在我國,流動人口已達1.4億人,超過全國人口總數的10%,其中18歲以下的就有2000萬人。相當長一段時間,流動人口及他們的新生代人口規模還將進一步擴大。
左煥琛發現,相對于第一代流動人口,他們的后代出生或是成長在城市,沒有體驗或者是很少體驗農村生活,但由于制度安排、社會觀念等原因,新生一代并沒能夠得到與城市孩子相同的待遇。
在一項針對新生代的問卷調查中,78%的新生代認為公辦學校比原來的子弟學校好,但他們中的絕大部分卻沒有享受到這些公共資源。“公共場合的社會排斥依然存在”,左煥琛說,63%的孩子認為存在過乘公交車時有被別人不喜歡或排斥的感覺,甚至他們的外地口音和著裝也會遭到嘲笑。27%的新生代孩子認為自己比本地孩子低一等,48%的學生平時沒有和本地小朋友接觸,56%的學生沒有與本地小朋友玩耍過。
“這導致農民工第二代在學校里不愿參加集體活動,對城市的社會活動不關心、不參與,對所生活的城市和社區沒有歸屬感。”在他們眼里,“自己既不是城里人,也不是老家那里的人。”
左煥琛認為,外來常住人口新生代在社會融合方面存在問題的原因,有個體因素,也有社會因素,“而社會因素應該是主要的”。
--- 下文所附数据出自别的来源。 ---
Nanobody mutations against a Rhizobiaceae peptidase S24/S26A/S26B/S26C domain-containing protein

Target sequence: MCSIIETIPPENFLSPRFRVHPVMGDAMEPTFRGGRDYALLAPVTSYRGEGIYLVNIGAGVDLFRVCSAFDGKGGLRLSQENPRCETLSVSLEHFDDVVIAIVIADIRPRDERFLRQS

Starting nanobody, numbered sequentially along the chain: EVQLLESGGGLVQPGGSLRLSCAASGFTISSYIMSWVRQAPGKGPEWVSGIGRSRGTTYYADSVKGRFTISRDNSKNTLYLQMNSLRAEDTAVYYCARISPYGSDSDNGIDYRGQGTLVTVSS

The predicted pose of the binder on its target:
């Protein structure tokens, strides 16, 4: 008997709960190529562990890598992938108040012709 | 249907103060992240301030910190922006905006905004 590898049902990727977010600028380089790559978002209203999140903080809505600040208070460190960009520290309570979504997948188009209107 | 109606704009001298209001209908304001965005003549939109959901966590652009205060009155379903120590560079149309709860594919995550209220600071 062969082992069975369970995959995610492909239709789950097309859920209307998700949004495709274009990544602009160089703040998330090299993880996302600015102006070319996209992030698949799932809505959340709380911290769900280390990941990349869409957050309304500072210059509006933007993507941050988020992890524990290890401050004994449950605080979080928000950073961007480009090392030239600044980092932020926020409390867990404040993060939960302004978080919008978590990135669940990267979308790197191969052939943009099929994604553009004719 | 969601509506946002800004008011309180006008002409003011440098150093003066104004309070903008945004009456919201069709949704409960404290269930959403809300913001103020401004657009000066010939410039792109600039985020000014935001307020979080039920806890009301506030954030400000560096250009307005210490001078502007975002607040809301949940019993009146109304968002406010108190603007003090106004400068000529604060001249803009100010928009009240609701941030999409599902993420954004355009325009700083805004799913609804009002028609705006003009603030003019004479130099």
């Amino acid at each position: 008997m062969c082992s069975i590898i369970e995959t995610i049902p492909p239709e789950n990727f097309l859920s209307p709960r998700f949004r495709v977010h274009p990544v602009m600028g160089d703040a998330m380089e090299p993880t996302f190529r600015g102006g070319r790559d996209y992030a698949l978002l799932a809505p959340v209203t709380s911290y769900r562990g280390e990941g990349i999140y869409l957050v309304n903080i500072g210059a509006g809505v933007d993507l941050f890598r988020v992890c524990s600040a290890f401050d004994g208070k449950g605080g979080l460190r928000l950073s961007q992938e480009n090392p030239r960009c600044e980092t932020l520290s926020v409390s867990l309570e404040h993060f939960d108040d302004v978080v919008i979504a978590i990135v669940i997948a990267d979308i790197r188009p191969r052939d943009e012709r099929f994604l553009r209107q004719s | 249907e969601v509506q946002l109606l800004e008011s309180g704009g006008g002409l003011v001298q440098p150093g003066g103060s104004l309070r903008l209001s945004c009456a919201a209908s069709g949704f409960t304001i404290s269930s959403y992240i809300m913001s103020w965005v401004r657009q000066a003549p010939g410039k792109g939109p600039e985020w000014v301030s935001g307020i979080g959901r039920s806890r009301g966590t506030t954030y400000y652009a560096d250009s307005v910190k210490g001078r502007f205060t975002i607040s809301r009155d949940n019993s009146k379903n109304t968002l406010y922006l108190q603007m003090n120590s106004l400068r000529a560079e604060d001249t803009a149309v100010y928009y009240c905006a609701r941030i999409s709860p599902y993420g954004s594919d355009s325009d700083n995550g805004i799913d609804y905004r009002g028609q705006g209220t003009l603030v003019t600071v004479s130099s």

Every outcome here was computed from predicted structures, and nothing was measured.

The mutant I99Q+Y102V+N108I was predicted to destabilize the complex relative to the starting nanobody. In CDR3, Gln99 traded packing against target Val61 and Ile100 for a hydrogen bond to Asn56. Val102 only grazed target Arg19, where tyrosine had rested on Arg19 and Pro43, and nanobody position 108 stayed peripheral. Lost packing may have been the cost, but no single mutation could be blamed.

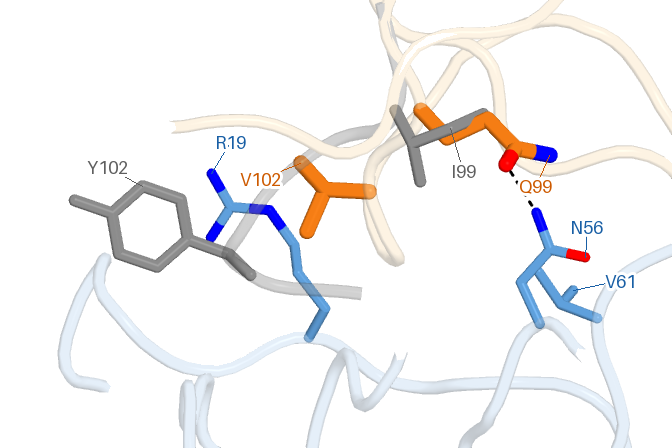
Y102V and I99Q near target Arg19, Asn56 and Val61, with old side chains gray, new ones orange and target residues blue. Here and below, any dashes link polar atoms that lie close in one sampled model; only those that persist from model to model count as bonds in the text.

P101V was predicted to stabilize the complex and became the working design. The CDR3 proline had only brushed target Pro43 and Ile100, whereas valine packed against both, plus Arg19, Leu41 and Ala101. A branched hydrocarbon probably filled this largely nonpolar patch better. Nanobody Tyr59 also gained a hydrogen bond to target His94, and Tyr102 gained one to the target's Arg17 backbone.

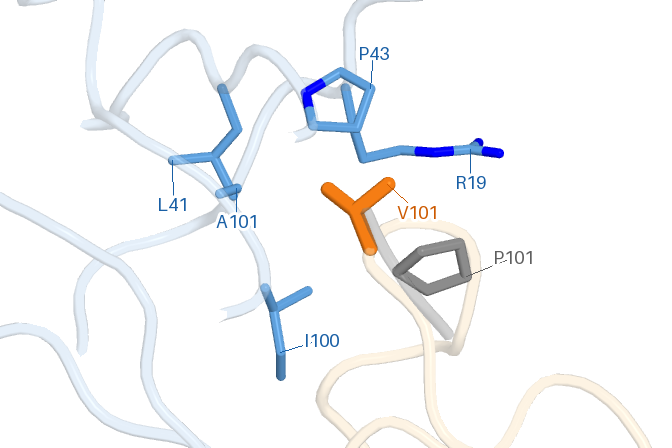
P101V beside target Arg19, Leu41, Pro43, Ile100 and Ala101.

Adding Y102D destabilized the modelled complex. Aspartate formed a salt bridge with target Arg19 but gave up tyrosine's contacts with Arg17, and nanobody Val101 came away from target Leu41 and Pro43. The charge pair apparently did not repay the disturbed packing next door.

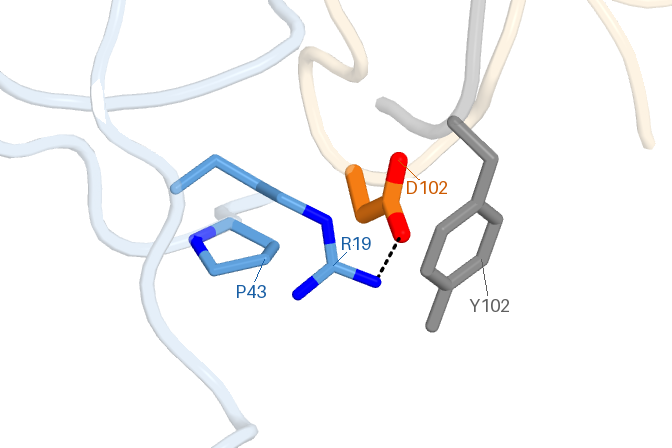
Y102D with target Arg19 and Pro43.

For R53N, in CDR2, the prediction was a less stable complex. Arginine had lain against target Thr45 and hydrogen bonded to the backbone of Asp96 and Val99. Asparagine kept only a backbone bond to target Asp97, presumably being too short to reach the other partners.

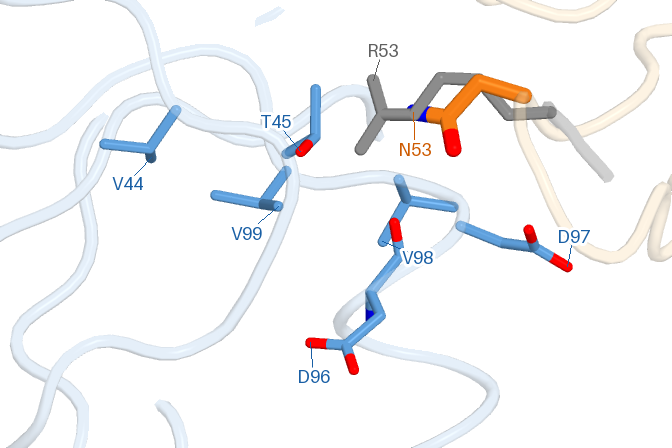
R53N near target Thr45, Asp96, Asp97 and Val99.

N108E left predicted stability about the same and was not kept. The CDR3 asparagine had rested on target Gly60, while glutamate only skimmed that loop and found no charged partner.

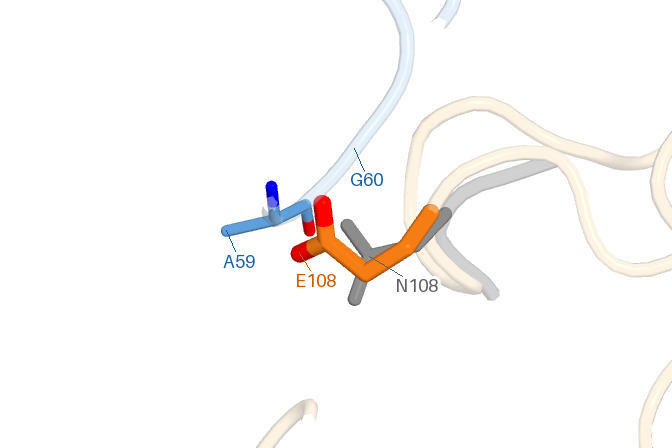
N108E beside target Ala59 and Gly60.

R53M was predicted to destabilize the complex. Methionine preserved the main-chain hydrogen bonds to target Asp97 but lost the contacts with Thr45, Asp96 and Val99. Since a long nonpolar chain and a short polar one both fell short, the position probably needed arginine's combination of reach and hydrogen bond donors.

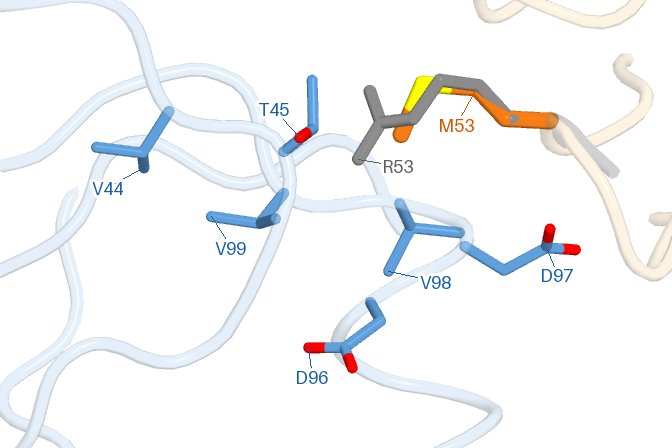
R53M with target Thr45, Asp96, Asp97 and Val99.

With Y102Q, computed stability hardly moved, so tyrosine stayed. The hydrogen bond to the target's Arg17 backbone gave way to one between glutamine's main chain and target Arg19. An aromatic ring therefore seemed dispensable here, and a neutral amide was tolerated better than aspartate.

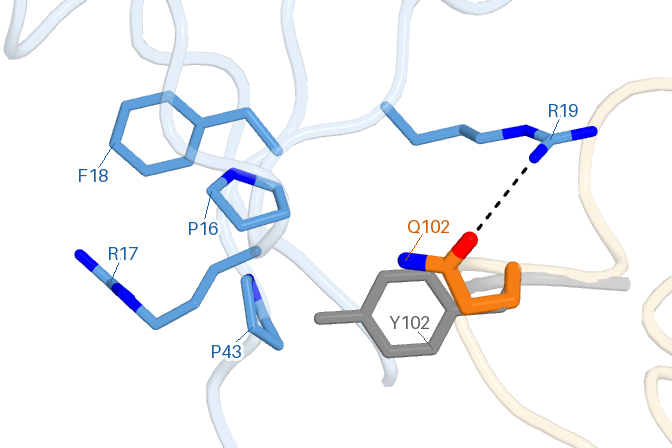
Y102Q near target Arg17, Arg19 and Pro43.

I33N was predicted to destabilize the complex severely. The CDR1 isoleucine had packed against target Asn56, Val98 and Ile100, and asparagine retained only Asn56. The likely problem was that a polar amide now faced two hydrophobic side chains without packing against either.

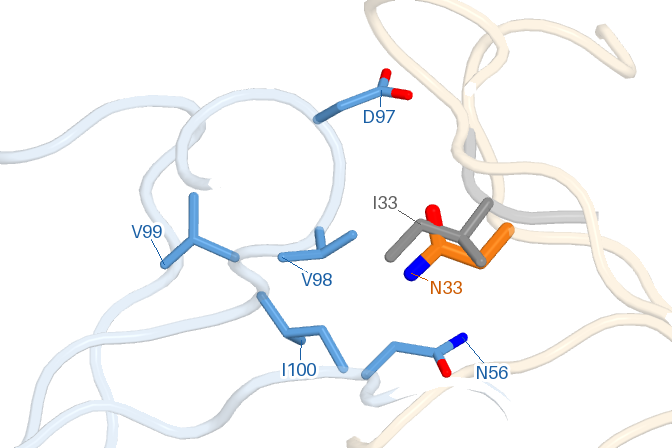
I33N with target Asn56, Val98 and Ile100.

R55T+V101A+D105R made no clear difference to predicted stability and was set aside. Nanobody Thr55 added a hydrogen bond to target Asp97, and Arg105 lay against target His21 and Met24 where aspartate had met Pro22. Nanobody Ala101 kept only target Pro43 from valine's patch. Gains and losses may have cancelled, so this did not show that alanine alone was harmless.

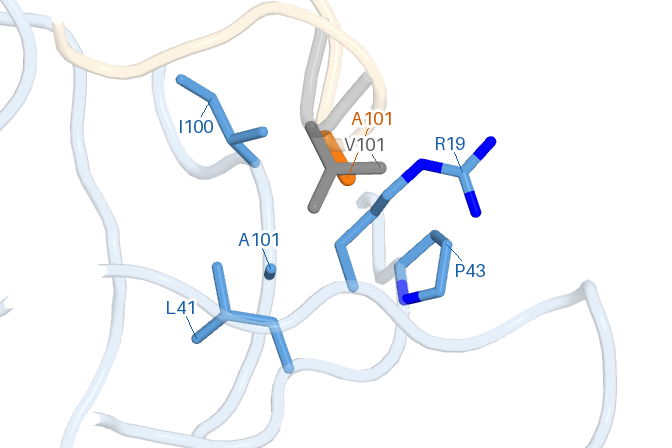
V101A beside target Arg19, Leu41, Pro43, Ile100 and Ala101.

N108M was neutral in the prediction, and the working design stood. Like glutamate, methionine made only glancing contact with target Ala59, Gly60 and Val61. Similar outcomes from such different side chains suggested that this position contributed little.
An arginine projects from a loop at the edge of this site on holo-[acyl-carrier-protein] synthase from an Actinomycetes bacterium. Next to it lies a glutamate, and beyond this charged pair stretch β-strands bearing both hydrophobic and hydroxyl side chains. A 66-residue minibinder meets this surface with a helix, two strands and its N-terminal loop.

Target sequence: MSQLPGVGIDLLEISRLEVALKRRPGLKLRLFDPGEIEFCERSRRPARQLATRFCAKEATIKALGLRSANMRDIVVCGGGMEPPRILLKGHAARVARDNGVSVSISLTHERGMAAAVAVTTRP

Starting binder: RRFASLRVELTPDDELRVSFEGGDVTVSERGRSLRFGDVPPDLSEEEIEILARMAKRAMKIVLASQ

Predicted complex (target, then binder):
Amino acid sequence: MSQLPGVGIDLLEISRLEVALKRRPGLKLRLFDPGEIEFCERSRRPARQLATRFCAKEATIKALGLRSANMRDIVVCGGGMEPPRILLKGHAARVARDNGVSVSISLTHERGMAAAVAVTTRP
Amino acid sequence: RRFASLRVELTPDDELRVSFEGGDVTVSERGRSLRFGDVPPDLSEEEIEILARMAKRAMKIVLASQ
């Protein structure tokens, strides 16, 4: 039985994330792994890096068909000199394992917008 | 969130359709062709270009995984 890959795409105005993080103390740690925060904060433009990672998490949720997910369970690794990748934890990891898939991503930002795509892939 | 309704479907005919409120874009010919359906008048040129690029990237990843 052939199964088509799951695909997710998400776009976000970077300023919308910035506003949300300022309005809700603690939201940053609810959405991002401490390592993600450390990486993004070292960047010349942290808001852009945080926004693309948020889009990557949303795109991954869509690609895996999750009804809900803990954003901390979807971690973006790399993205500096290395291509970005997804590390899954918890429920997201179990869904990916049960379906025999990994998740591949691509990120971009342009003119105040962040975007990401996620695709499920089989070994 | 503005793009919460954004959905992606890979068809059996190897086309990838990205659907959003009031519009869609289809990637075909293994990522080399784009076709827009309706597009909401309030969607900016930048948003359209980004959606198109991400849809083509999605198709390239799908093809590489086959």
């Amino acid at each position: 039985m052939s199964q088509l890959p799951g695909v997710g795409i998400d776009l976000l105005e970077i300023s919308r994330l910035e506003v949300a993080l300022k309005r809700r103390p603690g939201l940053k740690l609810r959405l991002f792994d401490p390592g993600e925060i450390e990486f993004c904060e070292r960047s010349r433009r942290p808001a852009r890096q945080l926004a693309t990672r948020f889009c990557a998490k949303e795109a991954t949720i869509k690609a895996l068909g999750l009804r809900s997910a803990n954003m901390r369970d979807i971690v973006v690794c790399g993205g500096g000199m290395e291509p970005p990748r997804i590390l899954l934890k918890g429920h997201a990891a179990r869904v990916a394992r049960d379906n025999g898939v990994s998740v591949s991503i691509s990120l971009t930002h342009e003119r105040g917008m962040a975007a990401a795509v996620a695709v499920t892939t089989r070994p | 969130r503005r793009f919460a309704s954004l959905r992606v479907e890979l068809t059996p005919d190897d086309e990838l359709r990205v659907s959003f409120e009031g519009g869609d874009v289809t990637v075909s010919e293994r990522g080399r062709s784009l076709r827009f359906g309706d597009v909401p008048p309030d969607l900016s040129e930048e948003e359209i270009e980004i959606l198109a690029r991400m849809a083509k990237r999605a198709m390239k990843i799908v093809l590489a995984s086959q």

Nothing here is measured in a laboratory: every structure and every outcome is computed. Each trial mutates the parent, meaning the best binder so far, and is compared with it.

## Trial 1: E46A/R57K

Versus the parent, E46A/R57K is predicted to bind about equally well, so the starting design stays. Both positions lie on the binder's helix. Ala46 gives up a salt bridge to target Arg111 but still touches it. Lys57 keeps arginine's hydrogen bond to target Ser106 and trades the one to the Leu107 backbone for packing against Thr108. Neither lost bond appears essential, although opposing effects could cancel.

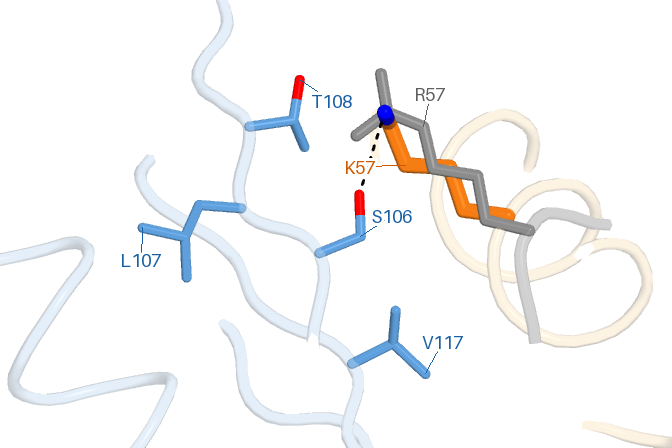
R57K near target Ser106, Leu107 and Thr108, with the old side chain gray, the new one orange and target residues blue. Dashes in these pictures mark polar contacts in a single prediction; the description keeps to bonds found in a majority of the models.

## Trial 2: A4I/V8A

“他們處在一種欠公平的環境之下,這使他們在起點上就落后于城市孩子一拍,有時候不得不在夾縫中得以生存和發展,很難在社會化的過程中和其他同輩群體同步前行。”
另外,孩子們在自我認同方面產生極大的不可信和扭曲,他們的身份和社會角色也隨之混亂,大部分孩子沒有明確的理想和愿望。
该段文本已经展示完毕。